• **REQUIREMENT**: Once every line containing "text" has been counted, report the total for the data and nothing else.

*** RAW DATA

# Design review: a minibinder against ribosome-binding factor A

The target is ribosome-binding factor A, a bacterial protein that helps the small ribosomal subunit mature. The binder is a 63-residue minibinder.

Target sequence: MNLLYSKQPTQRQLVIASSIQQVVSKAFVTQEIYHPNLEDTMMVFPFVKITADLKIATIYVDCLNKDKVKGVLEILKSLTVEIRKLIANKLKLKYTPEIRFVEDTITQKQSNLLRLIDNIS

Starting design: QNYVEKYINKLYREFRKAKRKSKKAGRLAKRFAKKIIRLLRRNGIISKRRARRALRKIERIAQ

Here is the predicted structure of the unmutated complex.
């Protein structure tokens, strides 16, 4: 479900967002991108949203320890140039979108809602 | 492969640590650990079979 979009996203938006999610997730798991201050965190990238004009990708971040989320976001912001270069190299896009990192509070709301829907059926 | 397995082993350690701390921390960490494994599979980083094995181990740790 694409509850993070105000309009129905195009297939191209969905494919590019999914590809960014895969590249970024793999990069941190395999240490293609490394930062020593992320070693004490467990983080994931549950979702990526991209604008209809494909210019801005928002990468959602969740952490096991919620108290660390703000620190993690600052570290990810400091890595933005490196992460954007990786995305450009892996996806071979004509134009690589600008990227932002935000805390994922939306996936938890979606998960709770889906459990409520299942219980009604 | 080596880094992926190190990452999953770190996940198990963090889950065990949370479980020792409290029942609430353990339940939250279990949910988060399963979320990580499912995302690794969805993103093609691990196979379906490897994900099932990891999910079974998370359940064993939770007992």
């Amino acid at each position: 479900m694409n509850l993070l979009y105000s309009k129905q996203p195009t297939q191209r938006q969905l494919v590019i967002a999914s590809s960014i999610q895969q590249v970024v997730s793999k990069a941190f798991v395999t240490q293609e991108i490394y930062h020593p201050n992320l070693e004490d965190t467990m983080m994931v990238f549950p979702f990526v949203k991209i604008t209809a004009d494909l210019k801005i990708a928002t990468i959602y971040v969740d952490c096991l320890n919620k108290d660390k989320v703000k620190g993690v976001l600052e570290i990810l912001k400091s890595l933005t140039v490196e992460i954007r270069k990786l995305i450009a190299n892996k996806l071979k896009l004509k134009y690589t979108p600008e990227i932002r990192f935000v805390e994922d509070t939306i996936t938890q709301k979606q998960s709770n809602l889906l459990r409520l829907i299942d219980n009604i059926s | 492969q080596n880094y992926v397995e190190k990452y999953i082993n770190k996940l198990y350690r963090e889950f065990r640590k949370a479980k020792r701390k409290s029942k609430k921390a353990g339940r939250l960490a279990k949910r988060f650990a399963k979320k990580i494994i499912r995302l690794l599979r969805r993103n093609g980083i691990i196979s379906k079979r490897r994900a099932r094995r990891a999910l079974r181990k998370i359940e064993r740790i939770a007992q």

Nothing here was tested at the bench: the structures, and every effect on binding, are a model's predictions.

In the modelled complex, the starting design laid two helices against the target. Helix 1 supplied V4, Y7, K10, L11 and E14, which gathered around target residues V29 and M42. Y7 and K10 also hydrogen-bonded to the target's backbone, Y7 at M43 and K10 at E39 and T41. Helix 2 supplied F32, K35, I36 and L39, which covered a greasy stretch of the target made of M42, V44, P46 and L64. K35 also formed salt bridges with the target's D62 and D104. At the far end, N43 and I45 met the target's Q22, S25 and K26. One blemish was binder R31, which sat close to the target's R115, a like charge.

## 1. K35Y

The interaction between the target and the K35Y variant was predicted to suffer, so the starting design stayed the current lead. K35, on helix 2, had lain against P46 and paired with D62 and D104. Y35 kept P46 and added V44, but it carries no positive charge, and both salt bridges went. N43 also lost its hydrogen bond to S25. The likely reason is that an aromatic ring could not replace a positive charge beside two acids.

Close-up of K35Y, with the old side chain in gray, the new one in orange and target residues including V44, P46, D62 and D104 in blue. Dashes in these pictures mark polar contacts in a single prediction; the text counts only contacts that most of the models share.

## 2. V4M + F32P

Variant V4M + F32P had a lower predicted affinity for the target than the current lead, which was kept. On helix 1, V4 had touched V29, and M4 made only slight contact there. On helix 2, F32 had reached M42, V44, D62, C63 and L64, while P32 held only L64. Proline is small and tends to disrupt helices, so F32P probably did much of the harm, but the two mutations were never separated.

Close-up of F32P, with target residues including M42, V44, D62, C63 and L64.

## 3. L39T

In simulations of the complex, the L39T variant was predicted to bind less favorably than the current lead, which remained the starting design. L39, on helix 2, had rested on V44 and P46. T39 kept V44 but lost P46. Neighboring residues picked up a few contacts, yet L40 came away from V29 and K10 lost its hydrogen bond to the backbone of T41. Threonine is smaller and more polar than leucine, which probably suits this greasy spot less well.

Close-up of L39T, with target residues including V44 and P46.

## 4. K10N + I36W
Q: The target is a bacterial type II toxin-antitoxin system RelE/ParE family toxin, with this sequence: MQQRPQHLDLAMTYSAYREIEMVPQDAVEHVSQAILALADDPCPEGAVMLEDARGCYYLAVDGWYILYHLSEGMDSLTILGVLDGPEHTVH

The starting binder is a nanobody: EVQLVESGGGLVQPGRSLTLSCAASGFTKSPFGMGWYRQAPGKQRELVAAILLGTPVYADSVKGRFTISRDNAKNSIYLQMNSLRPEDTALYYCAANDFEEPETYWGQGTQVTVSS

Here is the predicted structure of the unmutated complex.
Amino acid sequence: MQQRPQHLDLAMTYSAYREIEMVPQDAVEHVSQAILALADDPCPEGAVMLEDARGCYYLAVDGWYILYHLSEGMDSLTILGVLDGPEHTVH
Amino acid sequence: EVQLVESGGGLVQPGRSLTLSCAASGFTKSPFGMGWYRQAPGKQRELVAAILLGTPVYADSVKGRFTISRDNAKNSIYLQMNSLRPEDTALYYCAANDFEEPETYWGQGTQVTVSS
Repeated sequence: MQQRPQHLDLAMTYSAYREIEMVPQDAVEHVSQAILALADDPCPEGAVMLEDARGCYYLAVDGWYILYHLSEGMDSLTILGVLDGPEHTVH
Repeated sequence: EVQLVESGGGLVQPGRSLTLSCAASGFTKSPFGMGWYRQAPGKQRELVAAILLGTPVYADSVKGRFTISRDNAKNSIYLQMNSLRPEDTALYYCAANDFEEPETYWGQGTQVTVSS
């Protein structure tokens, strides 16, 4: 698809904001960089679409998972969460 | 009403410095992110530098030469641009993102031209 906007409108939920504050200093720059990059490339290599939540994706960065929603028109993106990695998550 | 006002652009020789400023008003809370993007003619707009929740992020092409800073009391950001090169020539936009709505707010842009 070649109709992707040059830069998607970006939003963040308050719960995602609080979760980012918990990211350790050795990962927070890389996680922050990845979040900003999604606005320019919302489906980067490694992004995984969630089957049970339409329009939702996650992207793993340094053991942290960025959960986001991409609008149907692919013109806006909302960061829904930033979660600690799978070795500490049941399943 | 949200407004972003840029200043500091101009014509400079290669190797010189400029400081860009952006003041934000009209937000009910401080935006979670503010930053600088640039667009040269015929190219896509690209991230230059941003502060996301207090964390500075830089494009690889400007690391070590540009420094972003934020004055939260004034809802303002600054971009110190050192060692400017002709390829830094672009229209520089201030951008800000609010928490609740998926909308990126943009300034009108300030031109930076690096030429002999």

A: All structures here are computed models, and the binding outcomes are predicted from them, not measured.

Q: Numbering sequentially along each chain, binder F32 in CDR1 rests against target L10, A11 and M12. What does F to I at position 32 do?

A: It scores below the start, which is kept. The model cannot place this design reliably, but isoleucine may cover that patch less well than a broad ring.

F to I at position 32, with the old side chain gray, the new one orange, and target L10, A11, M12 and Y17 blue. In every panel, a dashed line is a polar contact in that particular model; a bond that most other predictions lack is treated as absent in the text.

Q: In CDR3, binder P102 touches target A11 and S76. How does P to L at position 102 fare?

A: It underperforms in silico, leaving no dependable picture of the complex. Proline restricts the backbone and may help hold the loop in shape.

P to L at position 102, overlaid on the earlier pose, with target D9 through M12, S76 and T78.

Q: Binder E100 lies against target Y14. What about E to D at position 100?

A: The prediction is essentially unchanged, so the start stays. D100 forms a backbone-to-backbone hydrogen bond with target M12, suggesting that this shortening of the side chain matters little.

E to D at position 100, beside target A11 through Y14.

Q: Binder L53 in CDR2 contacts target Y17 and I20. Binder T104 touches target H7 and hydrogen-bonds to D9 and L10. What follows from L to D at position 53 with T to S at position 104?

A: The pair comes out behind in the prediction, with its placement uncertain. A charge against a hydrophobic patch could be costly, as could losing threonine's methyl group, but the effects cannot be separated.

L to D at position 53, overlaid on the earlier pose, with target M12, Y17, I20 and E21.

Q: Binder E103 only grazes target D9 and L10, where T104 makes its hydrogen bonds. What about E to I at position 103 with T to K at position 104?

******

• **SOLUTION**: 2